Material supplied -
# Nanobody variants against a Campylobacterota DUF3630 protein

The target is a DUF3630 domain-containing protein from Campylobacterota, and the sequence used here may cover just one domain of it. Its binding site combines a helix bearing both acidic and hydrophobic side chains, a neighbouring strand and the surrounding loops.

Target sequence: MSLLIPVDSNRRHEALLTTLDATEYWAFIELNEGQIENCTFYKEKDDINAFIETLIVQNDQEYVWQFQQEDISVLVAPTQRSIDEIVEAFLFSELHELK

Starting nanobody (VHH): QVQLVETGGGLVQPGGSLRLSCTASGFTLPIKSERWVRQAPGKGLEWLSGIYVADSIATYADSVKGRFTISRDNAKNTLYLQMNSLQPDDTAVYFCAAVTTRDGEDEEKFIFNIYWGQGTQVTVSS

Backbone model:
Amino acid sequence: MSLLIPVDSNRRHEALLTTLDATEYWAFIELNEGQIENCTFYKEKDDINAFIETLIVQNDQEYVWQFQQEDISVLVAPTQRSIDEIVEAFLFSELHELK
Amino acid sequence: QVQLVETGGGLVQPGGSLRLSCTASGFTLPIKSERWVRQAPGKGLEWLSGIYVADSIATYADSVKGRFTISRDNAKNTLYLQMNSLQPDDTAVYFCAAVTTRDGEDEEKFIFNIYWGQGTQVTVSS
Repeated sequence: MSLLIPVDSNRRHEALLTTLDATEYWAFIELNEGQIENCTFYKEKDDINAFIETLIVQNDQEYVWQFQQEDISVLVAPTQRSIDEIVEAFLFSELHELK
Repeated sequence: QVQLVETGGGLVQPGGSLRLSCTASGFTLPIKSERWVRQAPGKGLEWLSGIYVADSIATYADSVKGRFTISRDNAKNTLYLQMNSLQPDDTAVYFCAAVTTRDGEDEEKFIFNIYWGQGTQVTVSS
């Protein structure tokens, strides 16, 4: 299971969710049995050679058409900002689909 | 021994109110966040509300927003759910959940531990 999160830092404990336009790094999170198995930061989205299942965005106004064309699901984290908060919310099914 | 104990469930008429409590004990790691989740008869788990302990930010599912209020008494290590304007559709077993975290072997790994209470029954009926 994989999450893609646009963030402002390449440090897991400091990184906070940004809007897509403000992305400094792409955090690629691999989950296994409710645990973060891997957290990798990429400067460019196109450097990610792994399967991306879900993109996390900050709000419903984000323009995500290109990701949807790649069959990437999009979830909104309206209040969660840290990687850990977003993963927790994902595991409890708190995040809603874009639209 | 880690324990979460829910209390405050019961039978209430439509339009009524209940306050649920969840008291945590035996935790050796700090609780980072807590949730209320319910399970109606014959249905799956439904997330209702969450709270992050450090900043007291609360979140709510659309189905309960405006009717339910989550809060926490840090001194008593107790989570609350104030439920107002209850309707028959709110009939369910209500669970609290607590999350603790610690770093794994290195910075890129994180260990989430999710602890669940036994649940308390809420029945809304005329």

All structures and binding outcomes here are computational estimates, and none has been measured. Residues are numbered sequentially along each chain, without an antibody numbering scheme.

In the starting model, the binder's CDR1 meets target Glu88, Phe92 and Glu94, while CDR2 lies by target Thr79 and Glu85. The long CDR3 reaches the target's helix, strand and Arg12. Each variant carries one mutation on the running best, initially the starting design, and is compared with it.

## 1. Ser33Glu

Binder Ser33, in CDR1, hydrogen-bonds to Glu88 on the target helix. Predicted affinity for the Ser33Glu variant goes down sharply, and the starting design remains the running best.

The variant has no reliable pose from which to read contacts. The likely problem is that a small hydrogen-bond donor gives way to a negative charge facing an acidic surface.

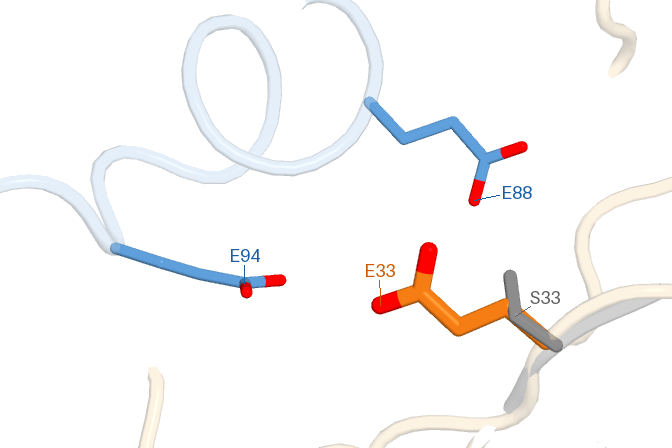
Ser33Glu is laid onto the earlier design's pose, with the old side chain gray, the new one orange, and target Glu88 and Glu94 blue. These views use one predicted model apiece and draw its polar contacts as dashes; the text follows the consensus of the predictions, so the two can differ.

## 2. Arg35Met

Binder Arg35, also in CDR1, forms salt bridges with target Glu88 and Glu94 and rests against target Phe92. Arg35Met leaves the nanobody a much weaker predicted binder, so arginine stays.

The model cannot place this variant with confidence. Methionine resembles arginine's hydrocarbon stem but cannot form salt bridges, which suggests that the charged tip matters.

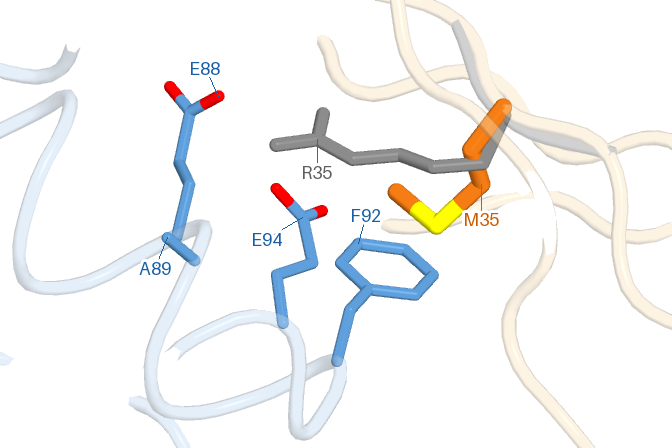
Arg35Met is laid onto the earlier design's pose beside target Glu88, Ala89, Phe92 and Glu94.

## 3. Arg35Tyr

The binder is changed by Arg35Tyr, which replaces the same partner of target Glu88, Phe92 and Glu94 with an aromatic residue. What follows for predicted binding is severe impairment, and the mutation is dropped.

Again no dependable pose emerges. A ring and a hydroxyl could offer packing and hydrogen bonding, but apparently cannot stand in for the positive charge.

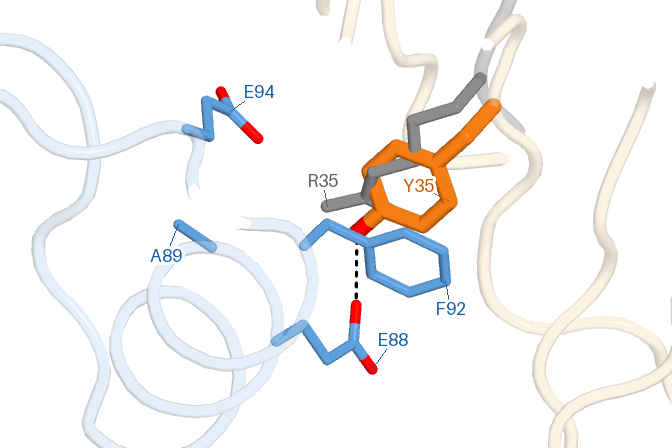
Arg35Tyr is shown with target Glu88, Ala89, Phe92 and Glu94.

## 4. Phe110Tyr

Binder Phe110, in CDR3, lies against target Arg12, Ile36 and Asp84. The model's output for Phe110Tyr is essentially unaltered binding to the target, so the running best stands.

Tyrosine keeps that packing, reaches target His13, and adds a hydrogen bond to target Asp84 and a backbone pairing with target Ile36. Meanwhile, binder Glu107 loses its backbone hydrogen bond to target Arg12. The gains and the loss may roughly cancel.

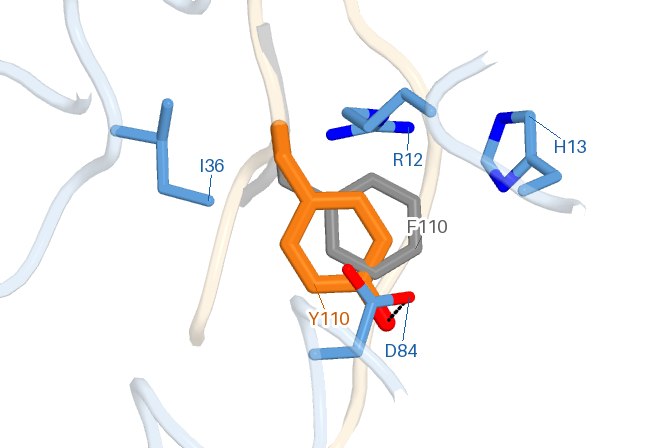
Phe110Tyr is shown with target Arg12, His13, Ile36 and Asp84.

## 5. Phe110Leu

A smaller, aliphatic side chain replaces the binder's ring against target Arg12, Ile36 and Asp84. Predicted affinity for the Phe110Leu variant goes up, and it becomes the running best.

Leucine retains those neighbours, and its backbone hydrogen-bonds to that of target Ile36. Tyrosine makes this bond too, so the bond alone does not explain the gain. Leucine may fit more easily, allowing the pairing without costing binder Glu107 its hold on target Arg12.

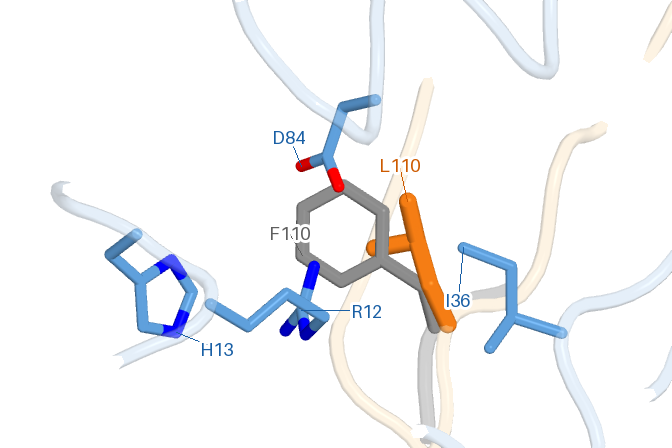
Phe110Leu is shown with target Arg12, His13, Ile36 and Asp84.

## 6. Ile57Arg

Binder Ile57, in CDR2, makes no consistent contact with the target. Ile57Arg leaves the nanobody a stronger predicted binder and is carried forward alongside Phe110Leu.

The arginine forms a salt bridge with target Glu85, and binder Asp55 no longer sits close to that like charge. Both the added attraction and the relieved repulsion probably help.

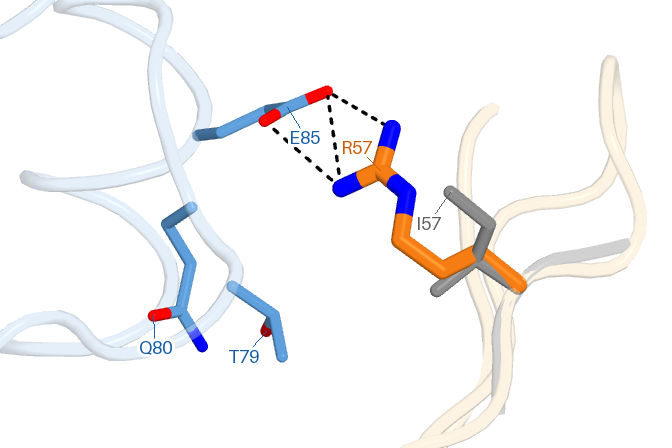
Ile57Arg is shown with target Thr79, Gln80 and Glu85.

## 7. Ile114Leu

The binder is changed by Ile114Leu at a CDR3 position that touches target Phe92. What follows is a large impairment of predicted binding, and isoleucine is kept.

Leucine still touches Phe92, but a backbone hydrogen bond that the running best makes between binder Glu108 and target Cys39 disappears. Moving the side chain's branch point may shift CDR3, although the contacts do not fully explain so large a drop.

...

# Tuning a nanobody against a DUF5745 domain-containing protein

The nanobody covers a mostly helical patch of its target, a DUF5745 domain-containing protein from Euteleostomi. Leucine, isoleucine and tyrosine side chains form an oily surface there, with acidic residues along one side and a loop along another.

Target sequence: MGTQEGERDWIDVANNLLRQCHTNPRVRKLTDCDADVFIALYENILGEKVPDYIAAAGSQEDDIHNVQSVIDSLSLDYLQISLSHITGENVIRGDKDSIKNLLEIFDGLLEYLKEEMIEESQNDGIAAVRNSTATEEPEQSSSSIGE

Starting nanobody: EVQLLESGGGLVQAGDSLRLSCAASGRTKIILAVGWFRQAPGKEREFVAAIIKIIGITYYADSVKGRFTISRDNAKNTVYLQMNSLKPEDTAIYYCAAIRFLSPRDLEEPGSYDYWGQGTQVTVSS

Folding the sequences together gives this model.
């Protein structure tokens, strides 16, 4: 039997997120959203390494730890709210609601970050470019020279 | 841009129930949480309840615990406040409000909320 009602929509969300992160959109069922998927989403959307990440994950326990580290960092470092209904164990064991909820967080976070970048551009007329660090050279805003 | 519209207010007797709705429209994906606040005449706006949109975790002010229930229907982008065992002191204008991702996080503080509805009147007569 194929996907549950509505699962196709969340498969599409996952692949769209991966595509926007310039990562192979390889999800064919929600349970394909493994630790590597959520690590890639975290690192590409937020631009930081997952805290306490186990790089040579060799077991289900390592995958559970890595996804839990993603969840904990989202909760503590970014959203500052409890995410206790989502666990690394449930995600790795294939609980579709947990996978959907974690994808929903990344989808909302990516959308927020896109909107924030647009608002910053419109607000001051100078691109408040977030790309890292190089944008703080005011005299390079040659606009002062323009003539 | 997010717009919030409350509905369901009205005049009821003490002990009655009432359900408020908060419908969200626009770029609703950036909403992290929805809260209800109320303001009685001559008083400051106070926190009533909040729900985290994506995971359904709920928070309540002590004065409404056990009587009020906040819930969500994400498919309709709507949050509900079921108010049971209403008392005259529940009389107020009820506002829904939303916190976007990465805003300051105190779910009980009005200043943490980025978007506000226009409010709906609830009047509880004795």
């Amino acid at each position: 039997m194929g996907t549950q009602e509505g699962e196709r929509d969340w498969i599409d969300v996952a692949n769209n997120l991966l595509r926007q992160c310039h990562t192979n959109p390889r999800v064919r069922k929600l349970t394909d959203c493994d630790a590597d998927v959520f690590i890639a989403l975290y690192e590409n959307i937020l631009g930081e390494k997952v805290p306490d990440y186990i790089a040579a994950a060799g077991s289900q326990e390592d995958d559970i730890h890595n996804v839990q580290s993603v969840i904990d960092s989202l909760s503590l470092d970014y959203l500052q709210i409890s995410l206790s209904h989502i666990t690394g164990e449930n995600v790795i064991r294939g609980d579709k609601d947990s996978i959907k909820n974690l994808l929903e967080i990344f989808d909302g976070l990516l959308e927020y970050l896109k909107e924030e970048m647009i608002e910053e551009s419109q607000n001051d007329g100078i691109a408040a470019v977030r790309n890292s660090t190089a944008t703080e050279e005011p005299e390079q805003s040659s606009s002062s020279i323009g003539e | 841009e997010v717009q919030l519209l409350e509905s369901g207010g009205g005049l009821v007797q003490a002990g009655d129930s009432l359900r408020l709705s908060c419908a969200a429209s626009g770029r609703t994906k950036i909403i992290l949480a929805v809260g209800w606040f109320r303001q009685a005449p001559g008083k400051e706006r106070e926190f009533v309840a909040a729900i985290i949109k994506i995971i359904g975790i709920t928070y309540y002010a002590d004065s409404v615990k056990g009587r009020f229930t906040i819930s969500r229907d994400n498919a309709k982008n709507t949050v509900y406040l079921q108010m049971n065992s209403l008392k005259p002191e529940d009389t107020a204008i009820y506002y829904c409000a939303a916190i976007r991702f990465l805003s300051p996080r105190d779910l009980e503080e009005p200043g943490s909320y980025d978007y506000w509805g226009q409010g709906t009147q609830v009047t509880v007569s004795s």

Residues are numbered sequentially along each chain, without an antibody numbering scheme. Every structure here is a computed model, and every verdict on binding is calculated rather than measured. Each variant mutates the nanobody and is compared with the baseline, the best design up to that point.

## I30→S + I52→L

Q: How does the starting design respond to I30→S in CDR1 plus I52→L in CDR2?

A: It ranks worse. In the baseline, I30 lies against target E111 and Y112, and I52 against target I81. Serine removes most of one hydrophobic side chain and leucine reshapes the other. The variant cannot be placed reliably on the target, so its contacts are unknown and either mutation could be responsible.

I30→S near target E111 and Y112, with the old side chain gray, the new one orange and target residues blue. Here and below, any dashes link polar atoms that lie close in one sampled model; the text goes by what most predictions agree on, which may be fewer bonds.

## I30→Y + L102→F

Exercise description - Starting with the line that contains "Binder Ser33, in" and finishing with the line that contains "The binder is changed by Arg35Tyr, which", reproduce every line of the material above exactly, but not the pictures.

Reply -
Binder Ser33, in CDR1, hydrogen-bonds to Glu88 on the target helix. Predicted affinity for the Ser33Glu variant goes down sharply, and the starting design remains the running best.

The variant has no reliable pose from which to read contacts. The likely problem is that a small hydrogen-bond donor gives way to a negative charge facing an acidic surface.

Ser33Glu is laid onto the earlier design's pose, with the old side chain gray, the new one orange, and target Glu88 and Glu94 blue. These views use one predicted model apiece and draw its polar contacts as dashes; the text follows the consensus of the predictions, so the two can differ.

## 2. Arg35Met

Binder Arg35, also in CDR1, forms salt bridges with target Glu88 and Glu94 and rests against target Phe92. Arg35Met leaves the nanobody a much weaker predicted binder, so arginine stays.

The model cannot place this variant with confidence. Methionine resembles arginine's hydrocarbon stem but cannot form salt bridges, which suggests that the charged tip matters.

Arg35Met is laid onto the earlier design's pose beside target Glu88, Ala89, Phe92 and Glu94.

## 3. Arg35Tyr

The binder is changed by Arg35Tyr, which replaces the same partner of target Glu88, Phe92 and Glu94 with an aromatic residue. What follows for predicted binding is severe impairment, and the mutation is dropped.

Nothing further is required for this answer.